------ Supplied material

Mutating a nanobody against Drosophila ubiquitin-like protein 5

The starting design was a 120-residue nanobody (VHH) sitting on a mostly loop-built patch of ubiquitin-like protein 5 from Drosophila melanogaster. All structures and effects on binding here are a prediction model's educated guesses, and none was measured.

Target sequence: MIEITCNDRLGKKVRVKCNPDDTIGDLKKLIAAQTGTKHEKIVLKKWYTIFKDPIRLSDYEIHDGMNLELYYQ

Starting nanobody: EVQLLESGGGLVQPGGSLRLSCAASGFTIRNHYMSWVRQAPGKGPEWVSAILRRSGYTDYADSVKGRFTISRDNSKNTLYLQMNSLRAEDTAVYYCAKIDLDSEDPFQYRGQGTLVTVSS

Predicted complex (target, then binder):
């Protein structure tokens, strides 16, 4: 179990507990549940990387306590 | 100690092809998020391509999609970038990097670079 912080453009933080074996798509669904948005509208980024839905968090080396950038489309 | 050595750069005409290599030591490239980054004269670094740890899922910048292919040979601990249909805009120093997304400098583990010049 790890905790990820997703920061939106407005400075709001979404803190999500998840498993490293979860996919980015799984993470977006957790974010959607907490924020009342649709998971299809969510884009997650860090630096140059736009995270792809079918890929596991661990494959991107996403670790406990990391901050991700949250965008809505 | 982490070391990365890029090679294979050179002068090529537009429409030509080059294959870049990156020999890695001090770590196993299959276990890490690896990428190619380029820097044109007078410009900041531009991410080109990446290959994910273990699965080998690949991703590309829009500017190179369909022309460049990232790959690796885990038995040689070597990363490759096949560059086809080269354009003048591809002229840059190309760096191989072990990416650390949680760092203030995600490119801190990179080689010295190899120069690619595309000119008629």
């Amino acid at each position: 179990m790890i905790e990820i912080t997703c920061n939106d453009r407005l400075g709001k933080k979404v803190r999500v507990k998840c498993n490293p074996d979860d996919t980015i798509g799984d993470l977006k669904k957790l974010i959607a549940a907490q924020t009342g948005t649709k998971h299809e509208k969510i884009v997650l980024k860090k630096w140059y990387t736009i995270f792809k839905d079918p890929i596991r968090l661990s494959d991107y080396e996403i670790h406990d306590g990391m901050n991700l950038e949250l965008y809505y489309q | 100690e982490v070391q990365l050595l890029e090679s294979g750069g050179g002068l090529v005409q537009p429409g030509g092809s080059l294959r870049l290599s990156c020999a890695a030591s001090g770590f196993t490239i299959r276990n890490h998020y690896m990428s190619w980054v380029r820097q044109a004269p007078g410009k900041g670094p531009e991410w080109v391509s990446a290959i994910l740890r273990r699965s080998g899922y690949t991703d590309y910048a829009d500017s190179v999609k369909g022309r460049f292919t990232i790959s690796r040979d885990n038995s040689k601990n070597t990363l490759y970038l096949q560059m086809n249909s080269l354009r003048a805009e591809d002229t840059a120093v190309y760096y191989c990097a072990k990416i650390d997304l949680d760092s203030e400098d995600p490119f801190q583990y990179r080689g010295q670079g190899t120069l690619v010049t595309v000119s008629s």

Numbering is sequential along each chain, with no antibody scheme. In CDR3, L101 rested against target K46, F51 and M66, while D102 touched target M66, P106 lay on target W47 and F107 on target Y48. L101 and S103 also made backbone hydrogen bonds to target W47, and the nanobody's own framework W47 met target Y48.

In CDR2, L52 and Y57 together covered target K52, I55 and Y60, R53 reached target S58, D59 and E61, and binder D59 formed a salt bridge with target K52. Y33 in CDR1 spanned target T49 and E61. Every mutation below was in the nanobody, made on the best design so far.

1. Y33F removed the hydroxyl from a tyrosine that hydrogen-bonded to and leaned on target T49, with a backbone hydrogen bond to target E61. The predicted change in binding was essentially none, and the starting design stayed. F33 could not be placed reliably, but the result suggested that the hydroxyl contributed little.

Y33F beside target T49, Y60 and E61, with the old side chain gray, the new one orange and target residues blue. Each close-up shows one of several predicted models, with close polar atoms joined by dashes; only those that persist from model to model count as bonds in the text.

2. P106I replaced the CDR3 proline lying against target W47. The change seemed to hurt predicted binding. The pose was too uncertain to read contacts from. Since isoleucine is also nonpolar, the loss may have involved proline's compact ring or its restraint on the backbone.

------------

### Exercise description
Restate each record above word for word.

### Worked solution
Mutating a nanobody against Drosophila ubiquitin-like protein 5

The starting design was a 120-residue nanobody (VHH) sitting on a mostly loop-built patch of ubiquitin-like protein 5 from Drosophila melanogaster. All structures and effects on binding here are a prediction model's educated guesses, and none was measured.

Target sequence: MIEITCNDRLGKKVRVKCNPDDTIGDLKKLIAAQTGTKHEKIVLKKWYTIFKDPIRLSDYEIHDGMNLELYYQ

Starting nanobody: EVQLLESGGGLVQPGGSLRLSCAASGFTIRNHYMSWVRQAPGKGPEWVSAILRRSGYTDYADSVKGRFTISRDNSKNTLYLQMNSLRAEDTAVYYCAKIDLDSEDPFQYRGQGTLVTVSS

Predicted complex (target, then binder):
């Protein structure tokens, strides 16, 4: 179990507990549940990387306590 | 100690092809998020391509999609970038990097670079 912080453009933080074996798509669904948005509208980024839905968090080396950038489309 | 050595750069005409290599030591490239980054004269670094740890899922910048292919040979601990249909805009120093997304400098583990010049 790890905790990820997703920061939106407005400075709001979404803190999500998840498993490293979860996919980015799984993470977006957790974010959607907490924020009342649709998971299809969510884009997650860090630096140059736009995270792809079918890929596991661990494959991107996403670790406990990391901050991700949250965008809505 | 982490070391990365890029090679294979050179002068090529537009429409030509080059294959870049990156020999890695001090770590196993299959276990890490690896990428190619380029820097044109007078410009900041531009991410080109990446290959994910273990699965080998690949991703590309829009500017190179369909022309460049990232790959690796885990038995040689070597990363490759096949560059086809080269354009003048591809002229840059190309760096191989072990990416650390949680760092203030995600490119801190990179080689010295190899120069690619595309000119008629």
């Amino acid at each position: 179990m790890i905790e990820i912080t997703c920061n939106d453009r407005l400075g709001k933080k979404v803190r999500v507990k998840c498993n490293p074996d979860d996919t980015i798509g799984d993470l977006k669904k957790l974010i959607a549940a907490q924020t009342g948005t649709k998971h299809e509208k969510i884009v997650l980024k860090k630096w140059y990387t736009i995270f792809k839905d079918p890929i596991r968090l661990s494959d991107y080396e996403i670790h406990d306590g990391m901050n991700l950038e949250l965008y809505y489309q | 100690e982490v070391q990365l050595l890029e090679s294979g750069g050179g002068l090529v005409q537009p429409g030509g092809s080059l294959r870049l290599s990156c020999a890695a030591s001090g770590f196993t490239i299959r276990n890490h998020y690896m990428s190619w980054v380029r820097q044109a004269p007078g410009k900041g670094p531009e991410w080109v391509s990446a290959i994910l740890r273990r699965s080998g899922y690949t991703d590309y910048a829009d500017s190179v999609k369909g022309r460049f292919t990232i790959s690796r040979d885990n038995s040689k601990n070597t990363l490759y970038l096949q560059m086809n249909s080269l354009r003048a805009e591809d002229t840059a120093v190309y760096y191989c990097a072990k990416i650390d997304l949680d760092s203030e400098d995600p490119f801190q583990y990179r080689g010295q670079g190899t120069l690619v010049t595309v000119s008629s």

Numbering is sequential along each chain, with no antibody scheme. In CDR3, L101 rested against target K46, F51 and M66, while D102 touched target M66, P106 lay on target W47 and F107 on target Y48. L101 and S103 also made backbone hydrogen bonds to target W47, and the nanobody's own framework W47 met target Y48.

In CDR2, L52 and Y57 together covered target K52, I55 and Y60, R53 reached target S58, D59 and E61, and binder D59 formed a salt bridge with target K52. Y33 in CDR1 spanned target T49 and E61. Every mutation below was in the nanobody, made on the best design so far.

1. Y33F removed the hydroxyl from a tyrosine that hydrogen-bonded to and leaned on target T49, with a backbone hydrogen bond to target E61. The predicted change in binding was essentially none, and the starting design stayed. F33 could not be placed reliably, but the result suggested that the hydroxyl contributed little.

Y33F beside target T49, Y60 and E61, with the old side chain gray, the new one orange and target residues blue. Each close-up shows one of several predicted models, with close polar atoms joined by dashes; only those that persist from model to model count as bonds in the text.

2. P106I replaced the CDR3 proline lying against target W47. The change seemed to hurt predicted binding. The pose was too uncertain to read contacts from. Since isoleucine is also nonpolar, the loss may have involved proline's compact ring or its restraint on the backbone.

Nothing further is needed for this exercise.